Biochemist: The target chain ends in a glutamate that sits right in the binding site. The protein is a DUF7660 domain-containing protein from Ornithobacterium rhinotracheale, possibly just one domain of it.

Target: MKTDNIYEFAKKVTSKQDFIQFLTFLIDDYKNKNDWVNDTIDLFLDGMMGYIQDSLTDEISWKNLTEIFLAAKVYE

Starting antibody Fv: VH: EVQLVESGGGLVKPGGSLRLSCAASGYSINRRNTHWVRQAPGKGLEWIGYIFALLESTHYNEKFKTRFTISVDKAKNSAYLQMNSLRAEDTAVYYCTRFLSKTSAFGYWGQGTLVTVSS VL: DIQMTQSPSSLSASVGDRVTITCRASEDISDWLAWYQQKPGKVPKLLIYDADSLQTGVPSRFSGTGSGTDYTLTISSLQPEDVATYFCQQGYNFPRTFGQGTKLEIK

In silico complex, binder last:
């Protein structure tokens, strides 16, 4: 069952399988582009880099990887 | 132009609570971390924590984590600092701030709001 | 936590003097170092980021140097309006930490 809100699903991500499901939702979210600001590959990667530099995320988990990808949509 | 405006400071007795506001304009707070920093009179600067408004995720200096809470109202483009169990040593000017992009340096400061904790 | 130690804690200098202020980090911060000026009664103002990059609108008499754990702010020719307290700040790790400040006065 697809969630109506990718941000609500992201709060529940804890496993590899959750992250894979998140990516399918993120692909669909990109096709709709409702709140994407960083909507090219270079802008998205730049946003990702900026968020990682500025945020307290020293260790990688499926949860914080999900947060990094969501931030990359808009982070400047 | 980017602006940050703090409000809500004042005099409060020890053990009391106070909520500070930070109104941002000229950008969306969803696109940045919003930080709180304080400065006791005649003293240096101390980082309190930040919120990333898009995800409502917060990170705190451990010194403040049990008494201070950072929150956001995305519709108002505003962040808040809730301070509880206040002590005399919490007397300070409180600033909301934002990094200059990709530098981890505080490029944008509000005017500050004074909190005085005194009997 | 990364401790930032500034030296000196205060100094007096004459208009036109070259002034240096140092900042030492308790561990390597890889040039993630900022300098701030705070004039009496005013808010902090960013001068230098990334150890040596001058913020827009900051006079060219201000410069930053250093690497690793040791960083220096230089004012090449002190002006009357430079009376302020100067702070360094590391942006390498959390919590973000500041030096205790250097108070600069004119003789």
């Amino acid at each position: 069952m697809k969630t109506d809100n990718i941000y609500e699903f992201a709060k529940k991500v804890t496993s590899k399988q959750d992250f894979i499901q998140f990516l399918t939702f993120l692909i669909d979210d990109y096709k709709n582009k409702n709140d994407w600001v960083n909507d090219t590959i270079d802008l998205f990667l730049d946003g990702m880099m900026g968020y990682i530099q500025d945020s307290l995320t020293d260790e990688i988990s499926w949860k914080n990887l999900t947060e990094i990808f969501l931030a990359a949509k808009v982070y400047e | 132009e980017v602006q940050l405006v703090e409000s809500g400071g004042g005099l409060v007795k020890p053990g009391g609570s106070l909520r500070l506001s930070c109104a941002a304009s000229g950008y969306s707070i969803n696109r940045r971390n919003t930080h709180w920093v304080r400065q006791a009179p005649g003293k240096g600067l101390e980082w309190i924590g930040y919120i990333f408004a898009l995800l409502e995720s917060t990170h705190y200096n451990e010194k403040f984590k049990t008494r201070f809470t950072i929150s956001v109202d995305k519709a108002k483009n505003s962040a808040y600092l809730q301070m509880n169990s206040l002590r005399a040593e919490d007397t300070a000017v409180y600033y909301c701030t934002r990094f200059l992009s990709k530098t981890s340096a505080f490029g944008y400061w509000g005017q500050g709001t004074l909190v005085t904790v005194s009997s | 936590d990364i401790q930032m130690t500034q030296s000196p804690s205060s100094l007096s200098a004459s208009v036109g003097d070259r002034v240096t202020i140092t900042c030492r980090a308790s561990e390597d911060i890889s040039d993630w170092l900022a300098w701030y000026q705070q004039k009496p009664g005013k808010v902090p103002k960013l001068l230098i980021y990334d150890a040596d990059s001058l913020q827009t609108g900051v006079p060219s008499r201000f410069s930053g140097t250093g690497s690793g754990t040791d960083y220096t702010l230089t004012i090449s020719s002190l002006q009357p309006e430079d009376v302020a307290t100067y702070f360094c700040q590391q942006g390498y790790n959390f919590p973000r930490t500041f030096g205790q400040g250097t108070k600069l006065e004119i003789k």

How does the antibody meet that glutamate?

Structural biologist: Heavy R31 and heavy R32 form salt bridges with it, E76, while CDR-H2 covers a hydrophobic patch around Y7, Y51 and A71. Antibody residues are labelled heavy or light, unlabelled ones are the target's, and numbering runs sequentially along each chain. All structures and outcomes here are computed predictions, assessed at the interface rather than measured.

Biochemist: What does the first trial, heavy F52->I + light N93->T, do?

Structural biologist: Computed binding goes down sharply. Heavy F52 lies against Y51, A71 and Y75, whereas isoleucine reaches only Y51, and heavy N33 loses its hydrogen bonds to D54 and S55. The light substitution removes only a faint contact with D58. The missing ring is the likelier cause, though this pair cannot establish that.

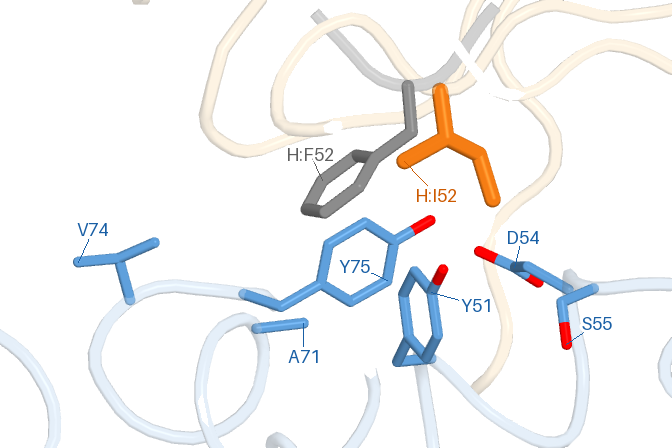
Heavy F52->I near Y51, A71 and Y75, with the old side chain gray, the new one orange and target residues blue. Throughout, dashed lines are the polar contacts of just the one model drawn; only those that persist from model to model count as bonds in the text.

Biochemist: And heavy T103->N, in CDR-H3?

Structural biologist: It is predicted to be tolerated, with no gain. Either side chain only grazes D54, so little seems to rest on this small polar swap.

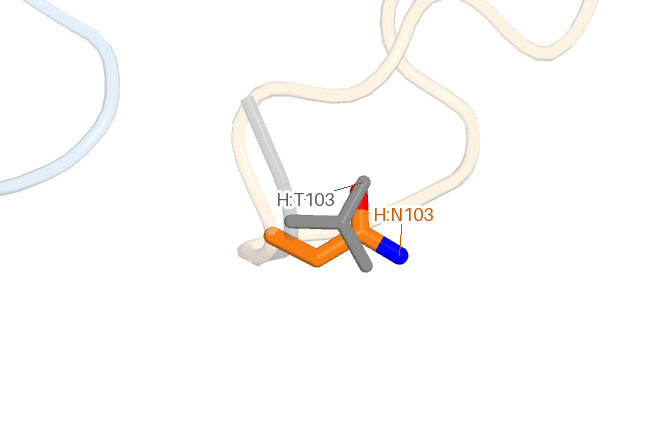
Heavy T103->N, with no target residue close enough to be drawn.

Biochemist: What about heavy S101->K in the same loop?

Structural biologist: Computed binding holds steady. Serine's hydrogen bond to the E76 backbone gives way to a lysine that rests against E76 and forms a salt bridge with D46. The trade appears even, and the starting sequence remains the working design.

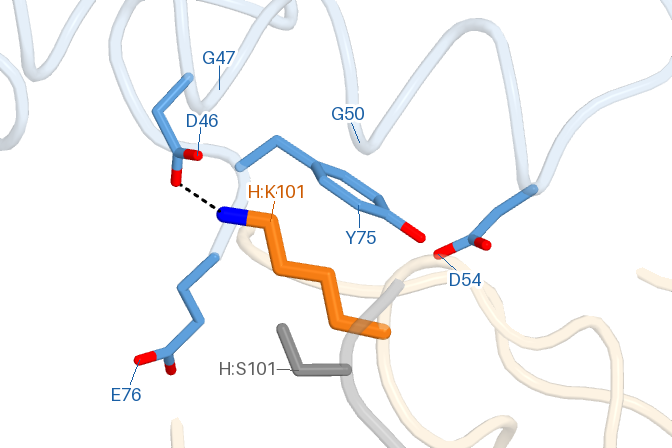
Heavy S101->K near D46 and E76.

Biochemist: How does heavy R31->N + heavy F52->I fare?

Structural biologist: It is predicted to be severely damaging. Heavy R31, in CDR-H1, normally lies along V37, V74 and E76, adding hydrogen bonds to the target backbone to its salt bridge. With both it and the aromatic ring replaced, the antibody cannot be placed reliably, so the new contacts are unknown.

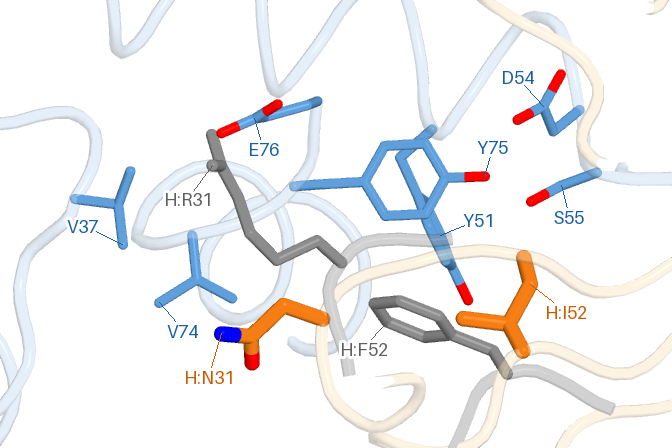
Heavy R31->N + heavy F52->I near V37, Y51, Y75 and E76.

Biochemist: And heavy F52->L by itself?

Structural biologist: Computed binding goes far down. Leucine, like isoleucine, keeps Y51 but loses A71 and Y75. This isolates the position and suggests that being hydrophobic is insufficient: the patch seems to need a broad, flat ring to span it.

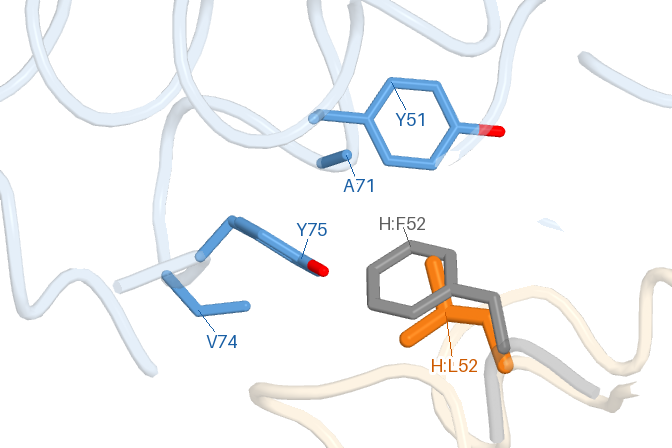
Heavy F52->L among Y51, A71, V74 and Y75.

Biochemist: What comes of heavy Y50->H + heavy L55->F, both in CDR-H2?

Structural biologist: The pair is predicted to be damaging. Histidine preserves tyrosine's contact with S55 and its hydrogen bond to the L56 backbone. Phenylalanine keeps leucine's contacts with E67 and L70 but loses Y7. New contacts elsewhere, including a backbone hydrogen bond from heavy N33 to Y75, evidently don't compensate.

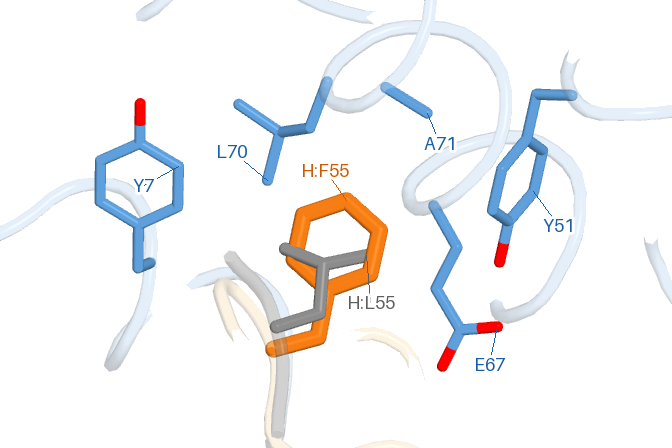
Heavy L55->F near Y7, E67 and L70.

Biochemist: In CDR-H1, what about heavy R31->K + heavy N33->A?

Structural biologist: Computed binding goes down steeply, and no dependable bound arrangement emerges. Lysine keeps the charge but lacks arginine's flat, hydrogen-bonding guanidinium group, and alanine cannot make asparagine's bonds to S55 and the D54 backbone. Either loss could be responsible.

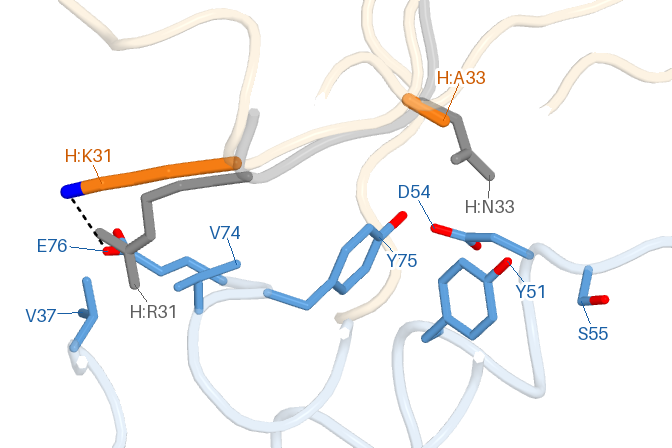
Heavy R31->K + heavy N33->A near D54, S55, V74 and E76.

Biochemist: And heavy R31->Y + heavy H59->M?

Directions: Filter the entries above and copy only the lines that hold "binding".

Written solution:
Biochemist: The target chain ends in a glutamate that sits right in the binding site. The protein is a DUF7660 domain-containing protein from Ornithobacterium rhinotracheale, possibly just one domain of it.
Structural biologist: Computed binding goes down sharply. Heavy F52 lies against Y51, A71 and Y75, whereas isoleucine reaches only Y51, and heavy N33 loses its hydrogen bonds to D54 and S55. The light substitution removes only a faint contact with D58. The missing ring is the likelier cause, though this pair cannot establish that.
Structural biologist: Computed binding holds steady. Serine's hydrogen bond to the E76 backbone gives way to a lysine that rests against E76 and forms a salt bridge with D46. The trade appears even, and the starting sequence remains the working design.
Structural biologist: Computed binding goes far down. Leucine, like isoleucine, keeps Y51 but loses A71 and Y75. This isolates the position and suggests that being hydrophobic is insufficient: the patch seems to need a broad, flat ring to span it.
Structural biologist: Computed binding goes down steeply, and no dependable bound arrangement emerges. Lysine keeps the charge but lacks arginine's flat, hydrogen-bonding guanidinium group, and alanine cannot make asparagine's bonds to S55 and the D54 backbone. Either loss could be responsible.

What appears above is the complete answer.